In the modern world, a phobia is a phobia. But in old [early 20th-century] psychiatry and psychoanalysis, a phobia is a sign of something else. The old psychiatry advised caution when it came to getting rid of a phobia because it might be an elemental way for the patient to partition the world. The clinic is filled with cases of people who get much worse when their phobia is removed. That's a clinical fact.

Aren't you frightened by all this madness? In your book, your tone is preternaturally calm.

Well, any human contact can be frightening [laughs]. All the ads on television seem to involve someone coming to your house, and you have to have an air freshener to hand, or a cup of instant coffee; they're about finding a barrier to put between you and another person. But what's wrong is the very frequent association of madness with violence and transgression, an association that is fostered largely by the media.

But still, how do you live with your work? You told me earlier that the only thing your patients have in common is their suffering, the fact that there is something unbearable in their lives. How do you close the door on your consulting room, and get on with the rest of life?

People ask me this a lot. The main thing [that helps] is one's own therapy or analysis. So you have an idea of why on earth you want to do the job. I always think that the best shrinks are not those who say: 'I want to be a shrink', but those who have had unbearable suffering in their own lives and then, years later, think: 'I'm curious about other people, too.' No serious shrink would accept a patient who was only coming because having an analysis themselves was a necessary part of their training.

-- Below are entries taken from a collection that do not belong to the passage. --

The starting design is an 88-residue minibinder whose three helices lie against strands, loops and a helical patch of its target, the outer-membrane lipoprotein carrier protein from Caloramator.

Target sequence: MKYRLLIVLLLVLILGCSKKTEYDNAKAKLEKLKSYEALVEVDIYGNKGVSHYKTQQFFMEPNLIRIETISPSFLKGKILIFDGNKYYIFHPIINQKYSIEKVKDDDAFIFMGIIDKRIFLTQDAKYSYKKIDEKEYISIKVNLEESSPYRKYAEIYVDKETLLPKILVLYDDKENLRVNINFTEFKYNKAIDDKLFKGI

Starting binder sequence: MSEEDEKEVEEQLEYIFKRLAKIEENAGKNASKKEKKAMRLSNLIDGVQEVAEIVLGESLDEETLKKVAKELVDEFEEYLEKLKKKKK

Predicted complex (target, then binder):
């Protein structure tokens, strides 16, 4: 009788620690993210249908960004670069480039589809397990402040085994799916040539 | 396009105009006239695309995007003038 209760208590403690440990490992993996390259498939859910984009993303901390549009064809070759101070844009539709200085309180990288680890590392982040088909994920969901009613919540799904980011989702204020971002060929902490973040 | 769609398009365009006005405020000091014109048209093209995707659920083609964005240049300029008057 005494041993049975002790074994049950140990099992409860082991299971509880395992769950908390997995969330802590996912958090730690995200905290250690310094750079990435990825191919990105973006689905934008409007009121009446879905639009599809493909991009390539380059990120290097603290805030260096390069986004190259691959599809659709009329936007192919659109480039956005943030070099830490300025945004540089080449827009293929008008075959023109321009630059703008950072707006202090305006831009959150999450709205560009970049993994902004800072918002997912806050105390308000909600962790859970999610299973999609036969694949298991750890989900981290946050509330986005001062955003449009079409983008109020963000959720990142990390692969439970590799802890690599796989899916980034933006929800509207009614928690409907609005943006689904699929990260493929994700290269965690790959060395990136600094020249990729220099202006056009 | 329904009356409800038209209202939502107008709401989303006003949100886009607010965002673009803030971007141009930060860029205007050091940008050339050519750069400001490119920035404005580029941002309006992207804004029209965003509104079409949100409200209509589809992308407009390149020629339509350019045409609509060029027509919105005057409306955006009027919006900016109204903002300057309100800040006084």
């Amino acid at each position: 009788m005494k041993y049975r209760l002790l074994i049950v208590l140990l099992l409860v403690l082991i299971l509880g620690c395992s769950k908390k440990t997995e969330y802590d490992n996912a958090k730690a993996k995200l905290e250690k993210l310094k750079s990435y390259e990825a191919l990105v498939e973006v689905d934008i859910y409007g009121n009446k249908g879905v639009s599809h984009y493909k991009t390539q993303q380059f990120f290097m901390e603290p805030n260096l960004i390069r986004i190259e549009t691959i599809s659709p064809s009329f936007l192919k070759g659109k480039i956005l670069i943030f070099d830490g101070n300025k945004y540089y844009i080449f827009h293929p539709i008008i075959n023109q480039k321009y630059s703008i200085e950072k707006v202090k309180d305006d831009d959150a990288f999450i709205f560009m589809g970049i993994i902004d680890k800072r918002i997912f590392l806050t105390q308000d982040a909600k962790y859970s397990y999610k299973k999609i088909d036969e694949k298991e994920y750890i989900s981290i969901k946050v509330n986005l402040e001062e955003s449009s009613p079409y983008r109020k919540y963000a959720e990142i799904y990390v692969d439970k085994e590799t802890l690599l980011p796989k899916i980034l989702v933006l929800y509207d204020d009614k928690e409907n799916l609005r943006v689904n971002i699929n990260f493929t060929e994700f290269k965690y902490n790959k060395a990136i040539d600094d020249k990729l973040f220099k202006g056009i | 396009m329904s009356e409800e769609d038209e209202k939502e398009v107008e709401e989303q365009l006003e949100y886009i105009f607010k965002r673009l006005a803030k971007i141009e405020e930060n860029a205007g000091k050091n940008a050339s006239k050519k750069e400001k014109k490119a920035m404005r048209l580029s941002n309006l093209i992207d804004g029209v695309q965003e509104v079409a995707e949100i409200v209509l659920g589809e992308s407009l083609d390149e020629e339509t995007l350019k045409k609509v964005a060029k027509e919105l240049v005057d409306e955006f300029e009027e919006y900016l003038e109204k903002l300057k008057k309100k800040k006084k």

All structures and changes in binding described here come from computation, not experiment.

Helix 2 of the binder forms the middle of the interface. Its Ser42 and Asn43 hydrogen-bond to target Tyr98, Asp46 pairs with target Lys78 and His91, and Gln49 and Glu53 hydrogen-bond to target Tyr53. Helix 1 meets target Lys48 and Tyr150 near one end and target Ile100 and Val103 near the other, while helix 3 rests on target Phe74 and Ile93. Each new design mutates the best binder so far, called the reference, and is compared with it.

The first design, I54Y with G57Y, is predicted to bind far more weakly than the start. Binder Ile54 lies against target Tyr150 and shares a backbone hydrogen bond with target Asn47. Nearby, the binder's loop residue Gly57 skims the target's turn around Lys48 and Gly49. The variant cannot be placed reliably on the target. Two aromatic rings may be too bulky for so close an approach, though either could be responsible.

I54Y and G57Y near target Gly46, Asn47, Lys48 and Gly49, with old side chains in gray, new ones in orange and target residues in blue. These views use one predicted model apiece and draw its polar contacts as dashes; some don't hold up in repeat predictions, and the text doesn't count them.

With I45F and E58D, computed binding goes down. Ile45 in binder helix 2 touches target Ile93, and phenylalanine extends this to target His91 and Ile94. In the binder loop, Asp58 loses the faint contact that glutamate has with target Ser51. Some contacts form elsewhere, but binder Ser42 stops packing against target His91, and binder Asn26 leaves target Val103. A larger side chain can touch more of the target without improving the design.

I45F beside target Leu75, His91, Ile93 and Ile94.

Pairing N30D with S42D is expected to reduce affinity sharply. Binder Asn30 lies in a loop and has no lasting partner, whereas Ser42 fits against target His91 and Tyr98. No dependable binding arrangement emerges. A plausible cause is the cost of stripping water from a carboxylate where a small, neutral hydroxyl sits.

How did you become interested in being one?

In my teens, stuff happened in my family. My parents split up. That precipitated an interest in analysis. What made people stay together, or leave each other? At school, we had a good library, but there was one shelf where you had to get permission to take the books out: it had Frazer's Golden Bough and the Collected Works of Sigmund Freud on it. That was the shelf I gravitated towards. To me, it was amazing, like opening a doorway to another world. At Cambridge, I did English and then I swapped to philosophy, and I couldn't understand why no one on either course was interested in talking about psychoanalysis.

Isn't psychoanalysis only for the rich?

That is so not true. At shrink conferences, most people can't afford to pay the entrance fee. In my group, people pay what they can afford. I have some people who pay five pounds. If you need to earn a certain amount of money per month from your practice, you shouldn't do the job. That's why most shrinks have other jobs, too. I trained in Paris, and I had lots of jobs there. I was a gardener, I waited tables, I taught English to the Parisian shrinks.

Do you find yourself secretly diagnosing everyone you meet?

No. In any case, when I meet people, and I tell them what I do, either they get incredibly aggressive because they or a friend has had a bad experience, or they tell you about their dreams, about how they were chased by a shark of something.

What about your children? Has being an analyst had an effect on the way you parent?

Actually, it has made me more sceptical of traditional analytical theories about babies. To say, for instance, that a baby's only relationship is with the breast is just ridiculous; there's so much going on. We know very, very little about kids. But then, the early analysts didn't have children, or if they did, they had nannies.

Have you seen In Treatment [the American TV series, in which Gabriel Byrne plays a shrink]?

I've got dozens of box sets upstairs [laughs]. Everyone gives it me as a present. I really wanted to like it, but I'm afraid that I found it unconvincing, and not particularly interesting.